Corrections to scaling in the critical theory of deconfined criticality

TL;DR

This paper uses the functional renormalization group to analyze the quantum critical field theory of deconfined criticality, revealing corrections to scaling that explain slow convergence in numerical studies.

Contribution

It introduces a novel FRG approach with full wave-function renormalization dependence, providing insights into corrections to scaling in deconfined criticality.

Findings

Critical exponents align with some quantum Monte Carlo results.

Identifies small irrelevant eigenvalues causing strong corrections to scaling.
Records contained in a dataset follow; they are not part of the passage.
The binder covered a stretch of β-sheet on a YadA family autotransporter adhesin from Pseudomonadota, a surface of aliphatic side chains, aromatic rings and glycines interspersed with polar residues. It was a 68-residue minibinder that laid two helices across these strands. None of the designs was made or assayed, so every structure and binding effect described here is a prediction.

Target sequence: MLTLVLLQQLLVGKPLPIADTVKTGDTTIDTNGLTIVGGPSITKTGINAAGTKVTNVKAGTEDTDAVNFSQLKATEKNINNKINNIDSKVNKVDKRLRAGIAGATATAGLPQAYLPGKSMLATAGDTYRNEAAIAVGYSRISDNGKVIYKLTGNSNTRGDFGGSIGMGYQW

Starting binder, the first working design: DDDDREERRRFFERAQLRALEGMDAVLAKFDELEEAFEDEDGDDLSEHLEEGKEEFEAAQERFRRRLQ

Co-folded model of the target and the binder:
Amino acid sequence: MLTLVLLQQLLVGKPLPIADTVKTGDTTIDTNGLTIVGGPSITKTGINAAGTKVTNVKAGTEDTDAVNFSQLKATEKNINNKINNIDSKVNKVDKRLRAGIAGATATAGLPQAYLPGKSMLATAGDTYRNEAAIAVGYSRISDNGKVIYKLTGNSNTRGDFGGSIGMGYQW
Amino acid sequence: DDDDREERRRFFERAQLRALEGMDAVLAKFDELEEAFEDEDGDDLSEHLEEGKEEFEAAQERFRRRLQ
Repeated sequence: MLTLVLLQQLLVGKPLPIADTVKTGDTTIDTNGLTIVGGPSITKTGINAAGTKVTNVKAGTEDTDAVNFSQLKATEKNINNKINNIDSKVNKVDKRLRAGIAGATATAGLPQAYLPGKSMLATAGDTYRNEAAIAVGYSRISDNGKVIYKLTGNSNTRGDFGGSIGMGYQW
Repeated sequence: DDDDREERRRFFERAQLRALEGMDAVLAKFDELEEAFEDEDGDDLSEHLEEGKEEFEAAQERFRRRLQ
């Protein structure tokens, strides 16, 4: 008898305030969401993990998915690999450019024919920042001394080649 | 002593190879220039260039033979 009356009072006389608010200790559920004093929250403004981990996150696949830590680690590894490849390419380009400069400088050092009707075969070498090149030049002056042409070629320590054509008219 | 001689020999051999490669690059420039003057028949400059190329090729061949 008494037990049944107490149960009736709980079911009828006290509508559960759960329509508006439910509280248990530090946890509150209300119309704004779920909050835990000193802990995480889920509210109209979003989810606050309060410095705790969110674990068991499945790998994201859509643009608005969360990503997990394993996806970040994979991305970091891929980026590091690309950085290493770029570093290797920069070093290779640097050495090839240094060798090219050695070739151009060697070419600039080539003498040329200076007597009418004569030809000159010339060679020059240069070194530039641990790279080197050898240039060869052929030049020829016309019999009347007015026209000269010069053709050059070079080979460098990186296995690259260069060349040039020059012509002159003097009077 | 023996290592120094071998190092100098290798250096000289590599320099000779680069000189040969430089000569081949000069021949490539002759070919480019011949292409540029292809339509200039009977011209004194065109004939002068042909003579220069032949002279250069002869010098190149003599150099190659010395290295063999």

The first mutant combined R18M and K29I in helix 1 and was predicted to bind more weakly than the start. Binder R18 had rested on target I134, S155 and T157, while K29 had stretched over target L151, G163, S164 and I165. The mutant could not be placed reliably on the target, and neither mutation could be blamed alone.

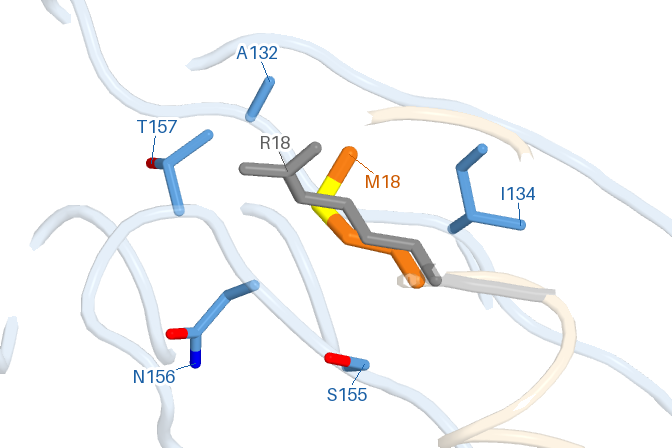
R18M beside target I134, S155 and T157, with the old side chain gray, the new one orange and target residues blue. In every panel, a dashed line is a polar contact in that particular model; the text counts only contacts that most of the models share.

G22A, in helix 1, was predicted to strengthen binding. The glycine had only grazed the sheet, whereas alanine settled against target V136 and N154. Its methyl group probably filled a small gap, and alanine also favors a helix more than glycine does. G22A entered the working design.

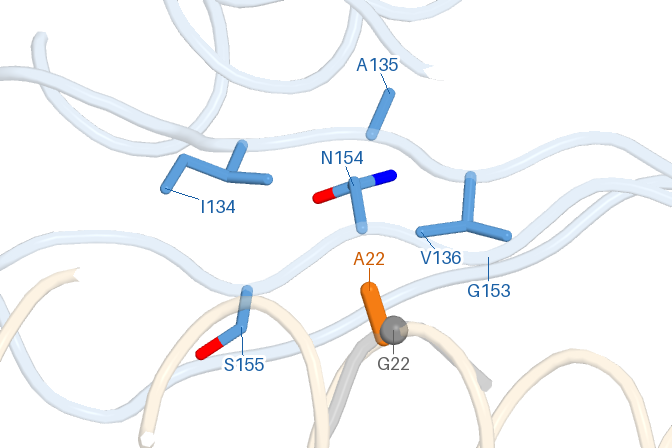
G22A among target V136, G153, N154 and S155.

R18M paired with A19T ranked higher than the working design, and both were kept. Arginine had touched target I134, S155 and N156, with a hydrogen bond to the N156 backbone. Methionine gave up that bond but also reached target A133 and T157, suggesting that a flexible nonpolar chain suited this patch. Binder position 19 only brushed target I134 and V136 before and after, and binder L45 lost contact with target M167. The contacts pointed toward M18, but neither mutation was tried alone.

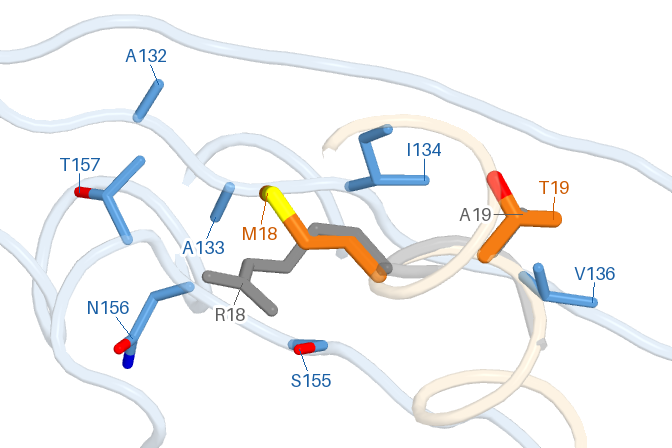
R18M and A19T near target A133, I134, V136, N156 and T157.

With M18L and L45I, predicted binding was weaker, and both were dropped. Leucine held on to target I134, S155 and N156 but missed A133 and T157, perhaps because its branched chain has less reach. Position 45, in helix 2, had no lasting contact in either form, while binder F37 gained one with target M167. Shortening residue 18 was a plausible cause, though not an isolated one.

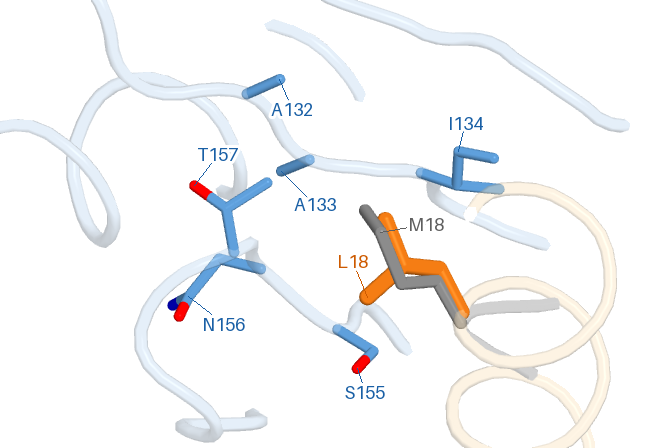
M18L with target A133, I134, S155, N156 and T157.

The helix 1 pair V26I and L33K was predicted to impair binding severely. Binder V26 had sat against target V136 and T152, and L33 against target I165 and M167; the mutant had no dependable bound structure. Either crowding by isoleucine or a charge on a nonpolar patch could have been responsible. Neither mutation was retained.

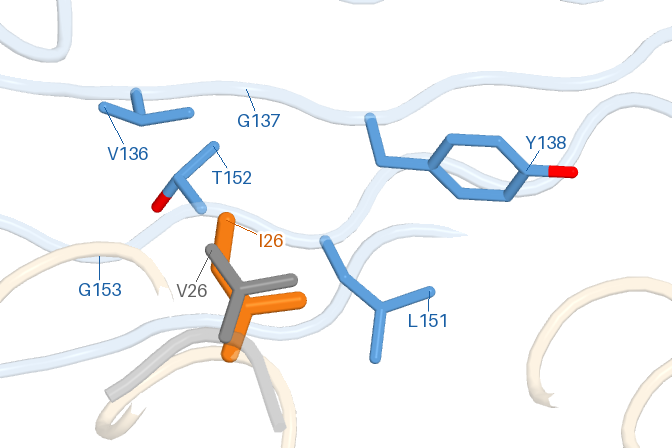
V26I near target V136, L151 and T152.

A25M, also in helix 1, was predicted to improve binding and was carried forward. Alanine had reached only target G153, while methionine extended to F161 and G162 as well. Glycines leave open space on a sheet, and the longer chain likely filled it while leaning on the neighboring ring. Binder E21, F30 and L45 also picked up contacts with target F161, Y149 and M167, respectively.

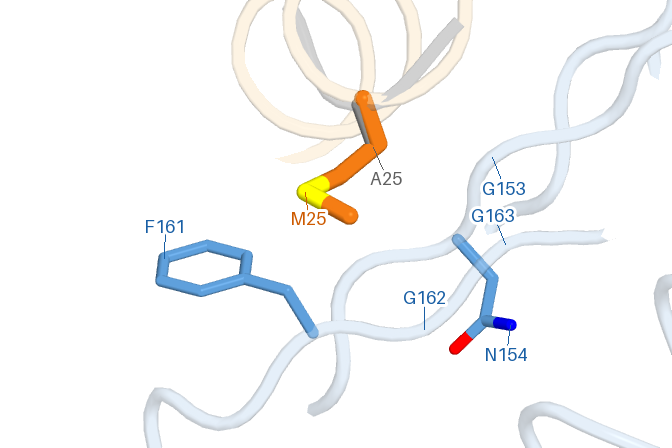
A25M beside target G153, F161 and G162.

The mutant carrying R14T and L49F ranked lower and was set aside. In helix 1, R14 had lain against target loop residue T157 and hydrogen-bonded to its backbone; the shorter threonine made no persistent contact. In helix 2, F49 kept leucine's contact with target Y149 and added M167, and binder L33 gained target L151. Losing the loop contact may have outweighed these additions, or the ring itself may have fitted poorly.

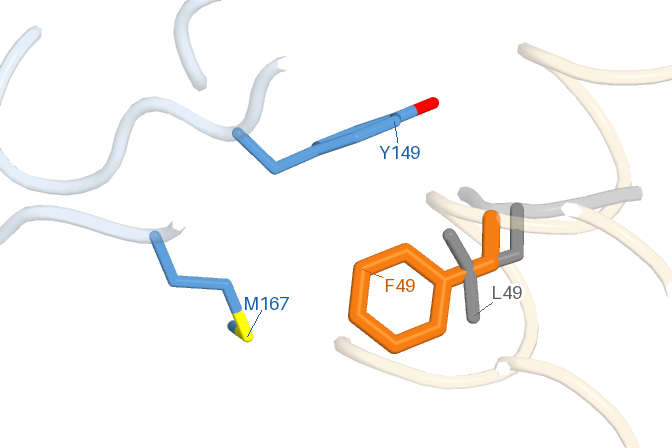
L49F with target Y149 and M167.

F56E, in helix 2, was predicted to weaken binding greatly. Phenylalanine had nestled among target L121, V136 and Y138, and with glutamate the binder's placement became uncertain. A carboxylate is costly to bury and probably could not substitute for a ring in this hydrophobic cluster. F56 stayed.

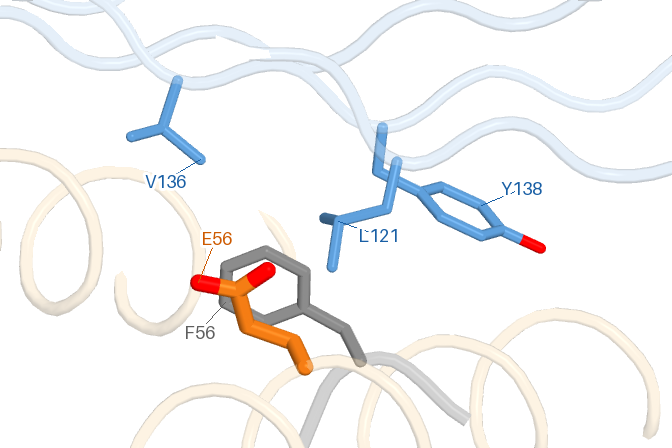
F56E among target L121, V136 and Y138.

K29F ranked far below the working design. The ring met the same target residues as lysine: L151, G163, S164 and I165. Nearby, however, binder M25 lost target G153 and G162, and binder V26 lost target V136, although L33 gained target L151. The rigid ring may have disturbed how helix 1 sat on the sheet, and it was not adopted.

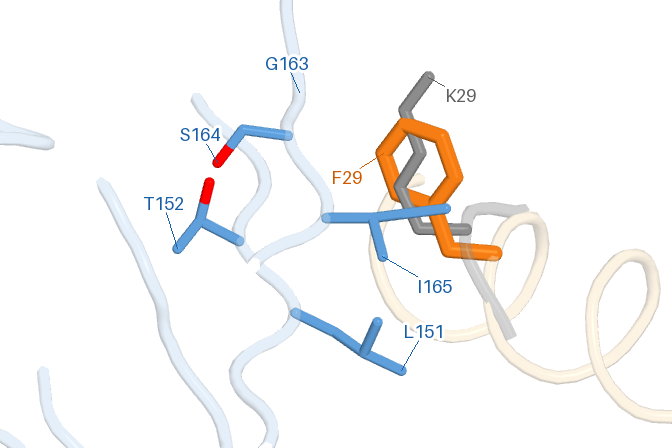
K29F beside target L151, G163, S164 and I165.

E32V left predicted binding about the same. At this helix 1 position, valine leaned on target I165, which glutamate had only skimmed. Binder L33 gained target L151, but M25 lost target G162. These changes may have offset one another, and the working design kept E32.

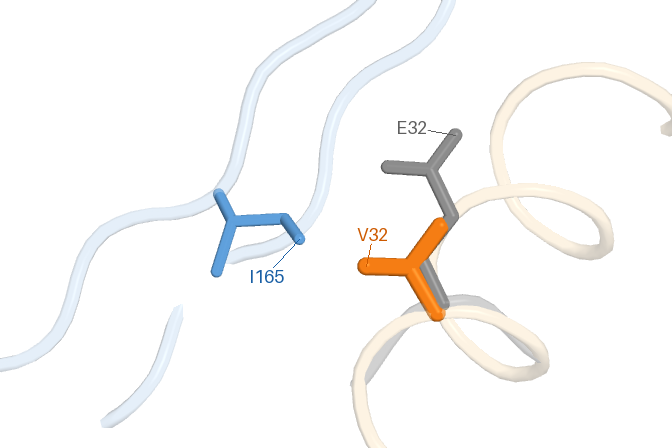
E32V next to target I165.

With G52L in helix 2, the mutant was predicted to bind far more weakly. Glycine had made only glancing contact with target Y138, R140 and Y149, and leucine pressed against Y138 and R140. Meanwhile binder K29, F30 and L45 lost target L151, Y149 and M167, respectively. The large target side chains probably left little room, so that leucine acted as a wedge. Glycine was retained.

Explains slow convergence in numerical simulations.

Abstract

Inspired by recent conflicting views on the order of the phase transition from an antiferromagnetic Neel state to a valence bond solid, we use the functional renormalization group to study the underlying quantum critical field theory which couples two complex matter fields to a non-compact gauge field. In our functional renormalization group approach we only expand in covariant derivatives of the fields and use a truncation in which the full field dependence of all wave-function renormalization functions is kept. While we do find critical exponents which agree well with some quantum Monte Carlo studies and support the scenario of deconfined criticality, we also obtain an irrelevant eigenvalue of small magnitude, leading to strong corrections to scaling and slow convergence in related numerical studies.